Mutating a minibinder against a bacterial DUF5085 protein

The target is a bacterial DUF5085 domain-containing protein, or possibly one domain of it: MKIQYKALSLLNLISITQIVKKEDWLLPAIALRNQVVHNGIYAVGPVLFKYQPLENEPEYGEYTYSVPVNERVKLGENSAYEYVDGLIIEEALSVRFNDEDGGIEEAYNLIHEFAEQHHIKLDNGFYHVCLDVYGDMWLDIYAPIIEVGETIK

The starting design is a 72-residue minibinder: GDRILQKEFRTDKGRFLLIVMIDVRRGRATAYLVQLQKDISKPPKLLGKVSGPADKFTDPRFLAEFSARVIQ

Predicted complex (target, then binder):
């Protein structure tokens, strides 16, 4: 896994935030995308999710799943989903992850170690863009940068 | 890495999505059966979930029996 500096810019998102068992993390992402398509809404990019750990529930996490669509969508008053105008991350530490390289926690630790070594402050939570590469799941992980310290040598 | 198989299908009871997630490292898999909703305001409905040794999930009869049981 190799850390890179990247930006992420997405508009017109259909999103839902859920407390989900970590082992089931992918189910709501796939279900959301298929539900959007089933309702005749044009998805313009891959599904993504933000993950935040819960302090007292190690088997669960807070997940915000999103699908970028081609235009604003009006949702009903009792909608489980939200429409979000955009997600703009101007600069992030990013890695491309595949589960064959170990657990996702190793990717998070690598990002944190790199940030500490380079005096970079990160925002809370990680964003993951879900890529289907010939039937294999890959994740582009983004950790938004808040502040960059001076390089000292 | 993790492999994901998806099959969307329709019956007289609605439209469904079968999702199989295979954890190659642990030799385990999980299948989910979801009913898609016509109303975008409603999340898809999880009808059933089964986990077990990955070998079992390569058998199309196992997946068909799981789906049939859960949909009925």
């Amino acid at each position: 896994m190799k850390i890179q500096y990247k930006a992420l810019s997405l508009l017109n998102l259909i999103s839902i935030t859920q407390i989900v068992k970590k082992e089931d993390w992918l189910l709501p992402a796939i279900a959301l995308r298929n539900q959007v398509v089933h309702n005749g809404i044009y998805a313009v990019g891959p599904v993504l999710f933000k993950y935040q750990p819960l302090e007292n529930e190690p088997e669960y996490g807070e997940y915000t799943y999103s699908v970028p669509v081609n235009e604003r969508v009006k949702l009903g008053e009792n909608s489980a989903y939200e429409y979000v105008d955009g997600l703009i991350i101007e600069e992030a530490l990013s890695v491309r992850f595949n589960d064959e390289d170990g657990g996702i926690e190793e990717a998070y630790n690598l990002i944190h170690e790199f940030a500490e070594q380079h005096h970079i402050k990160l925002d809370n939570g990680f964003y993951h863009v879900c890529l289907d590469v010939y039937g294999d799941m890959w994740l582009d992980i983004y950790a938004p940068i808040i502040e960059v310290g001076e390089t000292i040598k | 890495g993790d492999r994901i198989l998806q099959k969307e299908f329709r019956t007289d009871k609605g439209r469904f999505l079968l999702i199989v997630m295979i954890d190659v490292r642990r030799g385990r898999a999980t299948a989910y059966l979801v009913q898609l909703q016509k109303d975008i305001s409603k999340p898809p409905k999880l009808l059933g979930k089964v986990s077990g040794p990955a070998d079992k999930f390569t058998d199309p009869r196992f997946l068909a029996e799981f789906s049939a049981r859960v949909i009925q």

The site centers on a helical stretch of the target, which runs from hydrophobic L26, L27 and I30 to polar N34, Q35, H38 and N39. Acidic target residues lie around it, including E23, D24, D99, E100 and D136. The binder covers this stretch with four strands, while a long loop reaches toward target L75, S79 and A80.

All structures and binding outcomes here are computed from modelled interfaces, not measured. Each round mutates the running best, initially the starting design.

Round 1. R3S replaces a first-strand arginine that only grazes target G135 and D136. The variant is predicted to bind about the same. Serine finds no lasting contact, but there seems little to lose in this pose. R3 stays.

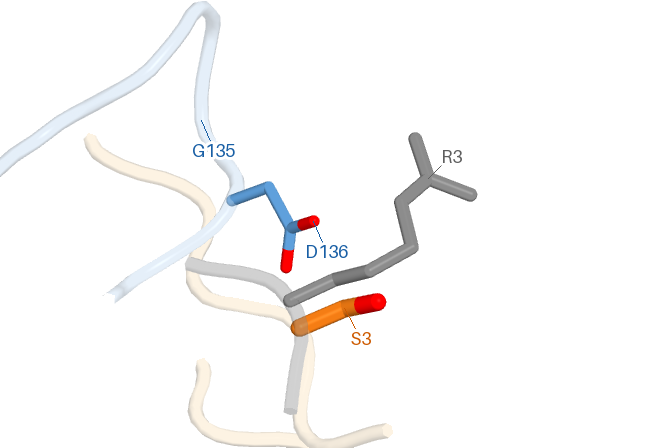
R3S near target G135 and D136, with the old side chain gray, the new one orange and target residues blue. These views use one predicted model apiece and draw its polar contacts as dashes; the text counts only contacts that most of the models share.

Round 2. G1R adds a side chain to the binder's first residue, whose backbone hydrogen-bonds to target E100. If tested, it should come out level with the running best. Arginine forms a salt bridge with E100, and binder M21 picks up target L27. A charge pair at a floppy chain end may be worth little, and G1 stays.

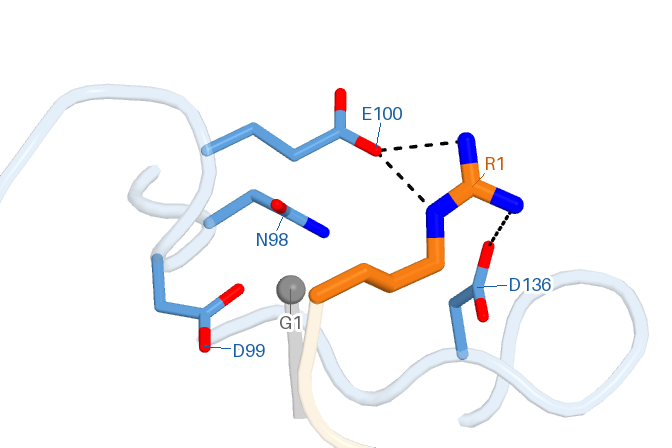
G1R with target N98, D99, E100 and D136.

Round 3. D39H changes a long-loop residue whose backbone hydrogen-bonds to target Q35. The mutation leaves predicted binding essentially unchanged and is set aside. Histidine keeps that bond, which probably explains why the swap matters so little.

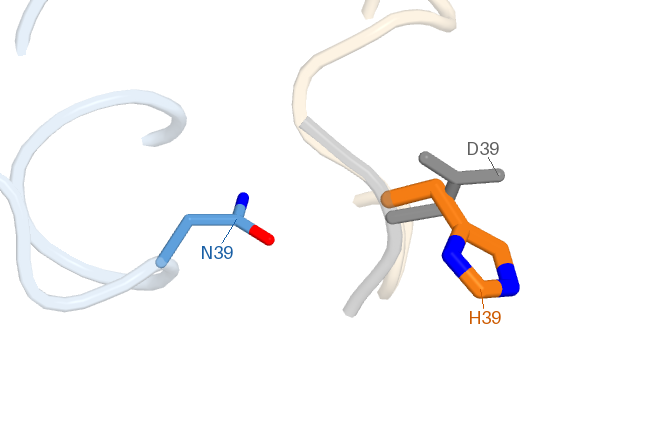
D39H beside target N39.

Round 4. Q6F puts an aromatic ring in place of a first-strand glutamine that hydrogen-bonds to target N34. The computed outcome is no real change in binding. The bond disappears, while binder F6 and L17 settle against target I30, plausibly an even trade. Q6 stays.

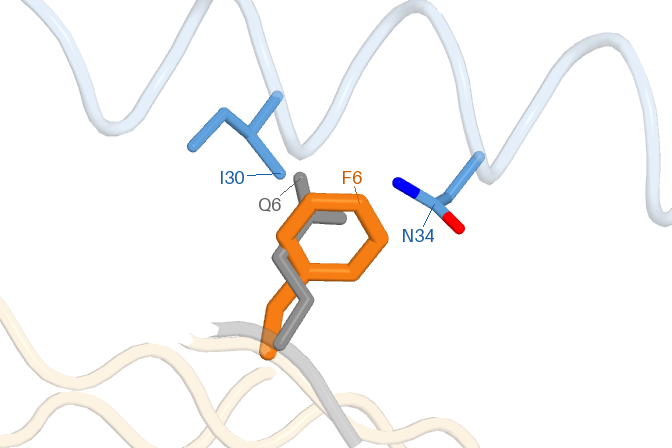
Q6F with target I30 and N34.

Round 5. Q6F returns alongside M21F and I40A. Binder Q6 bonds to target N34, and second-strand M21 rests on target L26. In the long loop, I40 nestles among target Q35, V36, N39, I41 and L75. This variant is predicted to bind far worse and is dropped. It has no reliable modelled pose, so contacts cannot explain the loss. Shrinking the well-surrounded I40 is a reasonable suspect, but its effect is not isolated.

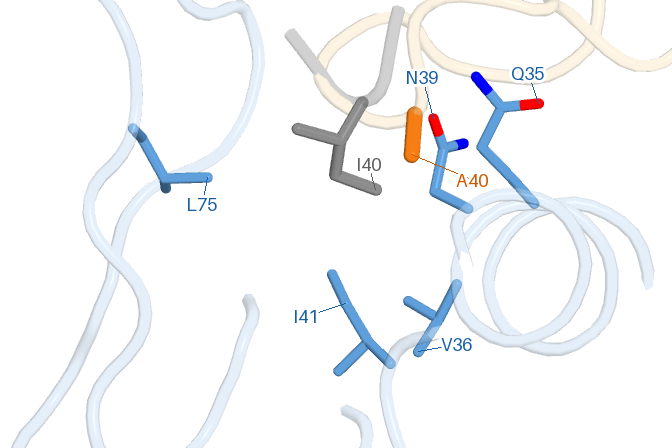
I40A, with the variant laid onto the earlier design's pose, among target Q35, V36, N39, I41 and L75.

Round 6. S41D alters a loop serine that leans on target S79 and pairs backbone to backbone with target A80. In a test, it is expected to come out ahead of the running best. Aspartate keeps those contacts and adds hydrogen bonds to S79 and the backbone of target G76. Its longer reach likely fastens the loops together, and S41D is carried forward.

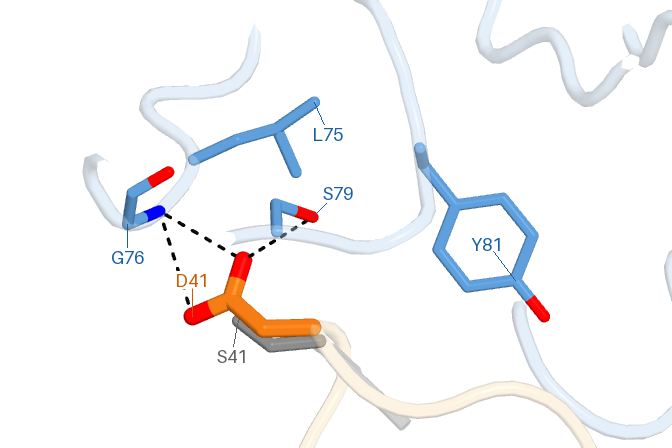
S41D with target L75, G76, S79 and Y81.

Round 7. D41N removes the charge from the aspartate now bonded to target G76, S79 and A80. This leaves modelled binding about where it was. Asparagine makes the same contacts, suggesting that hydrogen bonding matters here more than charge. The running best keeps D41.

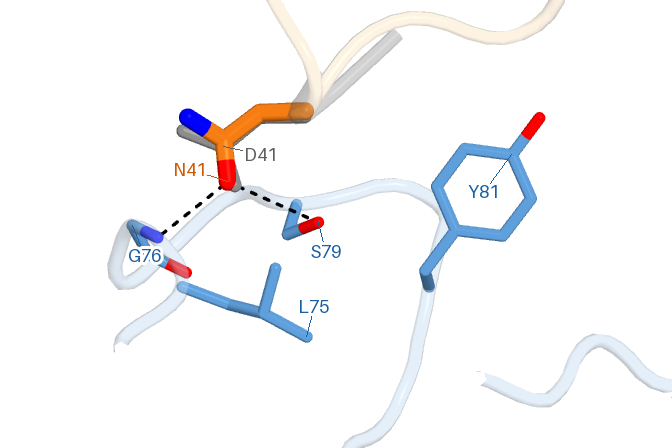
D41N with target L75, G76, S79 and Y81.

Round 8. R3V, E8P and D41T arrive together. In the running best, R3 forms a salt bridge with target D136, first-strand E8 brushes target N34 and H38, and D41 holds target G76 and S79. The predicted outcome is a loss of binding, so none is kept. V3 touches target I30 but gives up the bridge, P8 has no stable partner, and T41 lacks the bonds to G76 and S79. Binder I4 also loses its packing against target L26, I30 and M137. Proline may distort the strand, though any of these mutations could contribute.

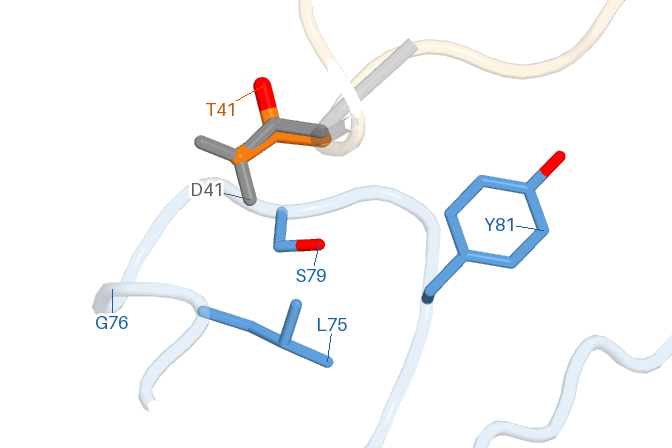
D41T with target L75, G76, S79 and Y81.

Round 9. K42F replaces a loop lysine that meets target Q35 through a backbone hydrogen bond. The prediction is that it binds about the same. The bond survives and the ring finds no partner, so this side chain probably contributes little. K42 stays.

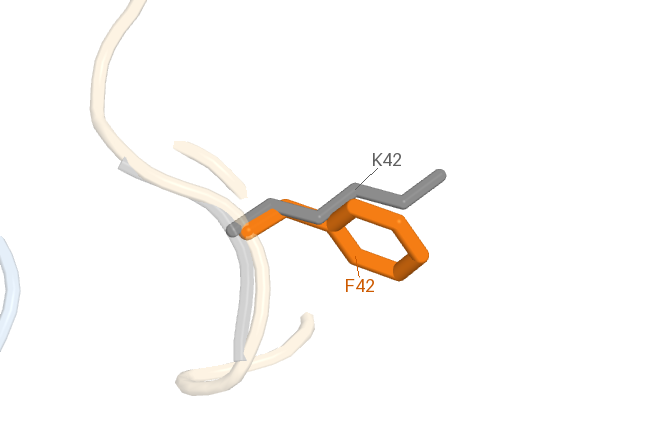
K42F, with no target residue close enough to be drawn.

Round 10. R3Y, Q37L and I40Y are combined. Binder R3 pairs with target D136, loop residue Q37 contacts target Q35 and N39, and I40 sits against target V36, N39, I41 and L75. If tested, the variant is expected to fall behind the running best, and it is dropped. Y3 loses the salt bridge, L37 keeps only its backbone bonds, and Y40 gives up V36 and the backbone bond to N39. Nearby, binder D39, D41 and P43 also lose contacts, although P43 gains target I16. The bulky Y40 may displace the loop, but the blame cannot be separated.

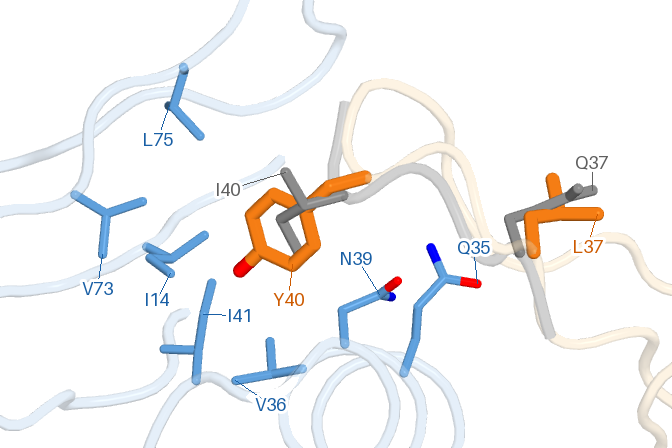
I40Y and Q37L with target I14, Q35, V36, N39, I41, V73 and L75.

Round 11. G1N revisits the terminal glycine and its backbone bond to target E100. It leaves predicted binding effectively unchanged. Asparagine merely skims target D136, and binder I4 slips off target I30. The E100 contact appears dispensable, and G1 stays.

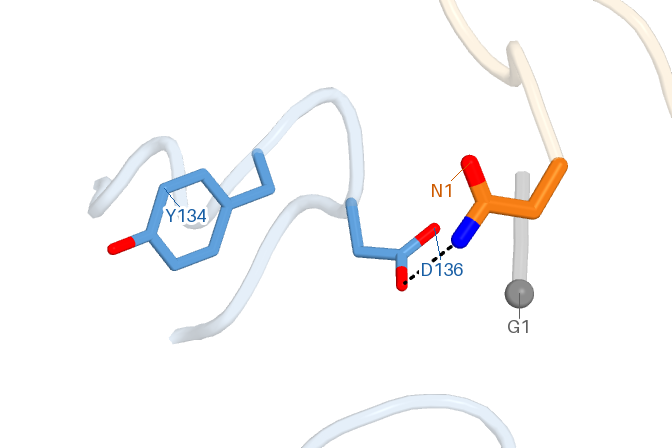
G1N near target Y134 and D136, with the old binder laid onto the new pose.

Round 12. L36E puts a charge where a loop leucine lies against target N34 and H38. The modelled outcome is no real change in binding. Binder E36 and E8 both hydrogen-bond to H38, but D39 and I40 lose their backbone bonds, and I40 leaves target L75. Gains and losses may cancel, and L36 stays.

+===+

## Required work
Could you copy every record exactly, without the pictures?

## Written response
Mutating a minibinder against a bacterial DUF5085 protein

The target is a bacterial DUF5085 domain-containing protein, or possibly one domain of it: MKIQYKALSLLNLISITQIVKKEDWLLPAIALRNQVVHNGIYAVGPVLFKYQPLENEPEYGEYTYSVPVNERVKLGENSAYEYVDGLIIEEALSVRFNDEDGGIEEAYNLIHEFAEQHHIKLDNGFYHVCLDVYGDMWLDIYAPIIEVGETIK

The starting design is a 72-residue minibinder: GDRILQKEFRTDKGRFLLIVMIDVRRGRATAYLVQLQKDISKPPKLLGKVSGPADKFTDPRFLAEFSARVIQ

Predicted complex (target, then binder):
């Protein structure tokens, strides 16, 4: 896994935030995308999710799943989903992850170690863009940068 | 890495999505059966979930029996 500096810019998102068992993390992402398509809404990019750990529930996490669509969508008053105008991350530490390289926690630790070594402050939570590469799941992980310290040598 | 198989299908009871997630490292898999909703305001409905040794999930009869049981 190799850390890179990247930006992420997405508009017109259909999103839902859920407390989900970590082992089931992918189910709501796939279900959301298929539900959007089933309702005749044009998805313009891959599904993504933000993950935040819960302090007292190690088997669960807070997940915000999103699908970028081609235009604003009006949702009903009792909608489980939200429409979000955009997600703009101007600069992030990013890695491309595949589960064959170990657990996702190793990717998070690598990002944190790199940030500490380079005096970079990160925002809370990680964003993951879900890529289907010939039937294999890959994740582009983004950790938004808040502040960059001076390089000292 | 993790492999994901998806099959969307329709019956007289609605439209469904079968999702199989295979954890190659642990030799385990999980299948989910979801009913898609016509109303975008409603999340898809999880009808059933089964986990077990990955070998079992390569058998199309196992997946068909799981789906049939859960949909009925």
């Amino acid at each position: 896994m190799k850390i890179q500096y990247k930006a992420l810019s997405l508009l017109n998102l259909i999103s839902i935030t859920q407390i989900v068992k970590k082992e089931d993390w992918l189910l709501p992402a796939i279900a959301l995308r298929n539900q959007v398509v089933h309702n005749g809404i044009y998805a313009v990019g891959p599904v993504l999710f933000k993950y935040q750990p819960l302090e007292n529930e190690p088997e669960y996490g807070e997940y915000t799943y999103s699908v970028p669509v081609n235009e604003r969508v009006k949702l009903g008053e009792n909608s489980a989903y939200e429409y979000v105008d955009g997600l703009i991350i101007e600069e992030a530490l990013s890695v491309r992850f595949n589960d064959e390289d170990g657990g996702i926690e190793e990717a998070y630790n690598l990002i944190h170690e790199f940030a500490e070594q380079h005096h970079i402050k990160l925002d809370n939570g990680f964003y993951h863009v879900c890529l289907d590469v010939y039937g294999d799941m890959w994740l582009d992980i983004y950790a938004p940068i808040i502040e960059v310290g001076e390089t000292i040598k | 890495g993790d492999r994901i198989l998806q099959k969307e299908f329709r019956t007289d009871k609605g439209r469904f999505l079968l999702i199989v997630m295979i954890d190659v490292r642990r030799g385990r898999a999980t299948a989910y059966l979801v009913q898609l909703q016509k109303d975008i305001s409603k999340p898809p409905k999880l009808l059933g979930k089964v986990s077990g040794p990955a070998d079992k999930f390569t058998d199309p009869r196992f997946l068909a029996e799981f789906s049939a049981r859960v949909i009925q």

The site centers on a helical stretch of the target, which runs from hydrophobic L26, L27 and I30 to polar N34, Q35, H38 and N39. Acidic target residues lie around it, including E23, D24, D99, E100 and D136. The binder covers this stretch with four strands, while a long loop reaches toward target L75, S79 and A80.

All structures and binding outcomes here are computed from modelled interfaces, not measured. Each round mutates the running best, initially the starting design.

Round 1. R3S replaces a first-strand arginine that only grazes target G135 and D136. The variant is predicted to bind about the same. Serine finds no lasting contact, but there seems little to lose in this pose. R3 stays.

R3S near target G135 and D136, with the old side chain gray, the new one orange and target residues blue. These views use one predicted model apiece and draw its polar contacts as dashes; the text counts only contacts that most of the models share.

Round 2. G1R adds a side chain to the binder's first residue, whose backbone hydrogen-bonds to target E100. If tested, it should come out level with the running best. Arginine forms a salt bridge with E100, and binder M21 picks up target L27. A charge pair at a floppy chain end may be worth little, and G1 stays.

G1R with target N98, D99, E100 and D136.

Round 3. D39H changes a long-loop residue whose backbone hydrogen-bonds to target Q35. The mutation leaves predicted binding essentially unchanged and is set aside. Histidine keeps that bond, which probably explains why the swap matters so little.

D39H beside target N39.

Round 4. Q6F puts an aromatic ring in place of a first-strand glutamine that hydrogen-bonds to target N34. The computed outcome is no real change in binding. The bond disappears, while binder F6 and L17 settle against target I30, plausibly an even trade. Q6 stays.

Q6F with target I30 and N34.

Round 5. Q6F returns alongside M21F and I40A. Binder Q6 bonds to target N34, and second-strand M21 rests on target L26. In the long loop, I40 nestles among target Q35, V36, N39, I41 and L75. This variant is predicted to bind far worse and is dropped. It has no reliable modelled pose, so contacts cannot explain the loss. Shrinking the well-surrounded I40 is a reasonable suspect, but its effect is not isolated.

I40A, with the variant laid onto the earlier design's pose, among target Q35, V36, N39, I41 and L75.

Round 6. S41D alters a loop serine that leans on target S79 and pairs backbone to backbone with target A80. In a test, it is expected to come out ahead of the running best. Aspartate keeps those contacts and adds hydrogen bonds to S79 and the backbone of target G76. Its longer reach likely fastens the loops together, and S41D is carried forward.

S41D with target L75, G76, S79 and Y81.

Round 7. D41N removes the charge from the aspartate now bonded to target G76, S79 and A80. This leaves modelled binding about where it was. Asparagine makes the same contacts, suggesting that hydrogen bonding matters here more than charge. The running best keeps D41.

D41N with target L75, G76, S79 and Y81.

Round 8. R3V, E8P and D41T arrive together. In the running best, R3 forms a salt bridge with target D136, first-strand E8 brushes target N34 and H38, and D41 holds target G76 and S79. The predicted outcome is a loss of binding, so none is kept. V3 touches target I30 but gives up the bridge, P8 has no stable partner, and T41 lacks the bonds to G76 and S79. Binder I4 also loses its packing against target L26, I30 and M137. Proline may distort the strand, though any of these mutations could contribute.

D41T with target L75, G76, S79 and Y81.

Round 9. K42F replaces a loop lysine that meets target Q35 through a backbone hydrogen bond. The prediction is that it binds about the same. The bond survives and the ring finds no partner, so this side chain probably contributes little. K42 stays.

K42F, with no target residue close enough to be drawn.

Round 10. R3Y, Q37L and I40Y are combined. Binder R3 pairs with target D136, loop residue Q37 contacts target Q35 and N39, and I40 sits against target V36, N39, I41 and L75. If tested, the variant is expected to fall behind the running best, and it is dropped. Y3 loses the salt bridge, L37 keeps only its backbone bonds, and Y40 gives up V36 and the backbone bond to N39. Nearby, binder D39, D41 and P43 also lose contacts, although P43 gains target I16. The bulky Y40 may displace the loop, but the blame cannot be separated.

I40Y and Q37L with target I14, Q35, V36, N39, I41, V73 and L75.

Round 11. G1N revisits the terminal glycine and its backbone bond to target E100. It leaves predicted binding effectively unchanged. Asparagine merely skims target D136, and binder I4 slips off target I30. The E100 contact appears dispensable, and G1 stays.

G1N near target Y134 and D136, with the old binder laid onto the new pose.

Round 12. L36E puts a charge where a loop leucine lies against target N34 and H38. The modelled outcome is no real change in binding. Binder E36 and E8 both hydrogen-bond to H38, but D39 and I40 lose their backbone bonds, and I40 leaves target L75. Gains and losses may cancel, and L36 stays.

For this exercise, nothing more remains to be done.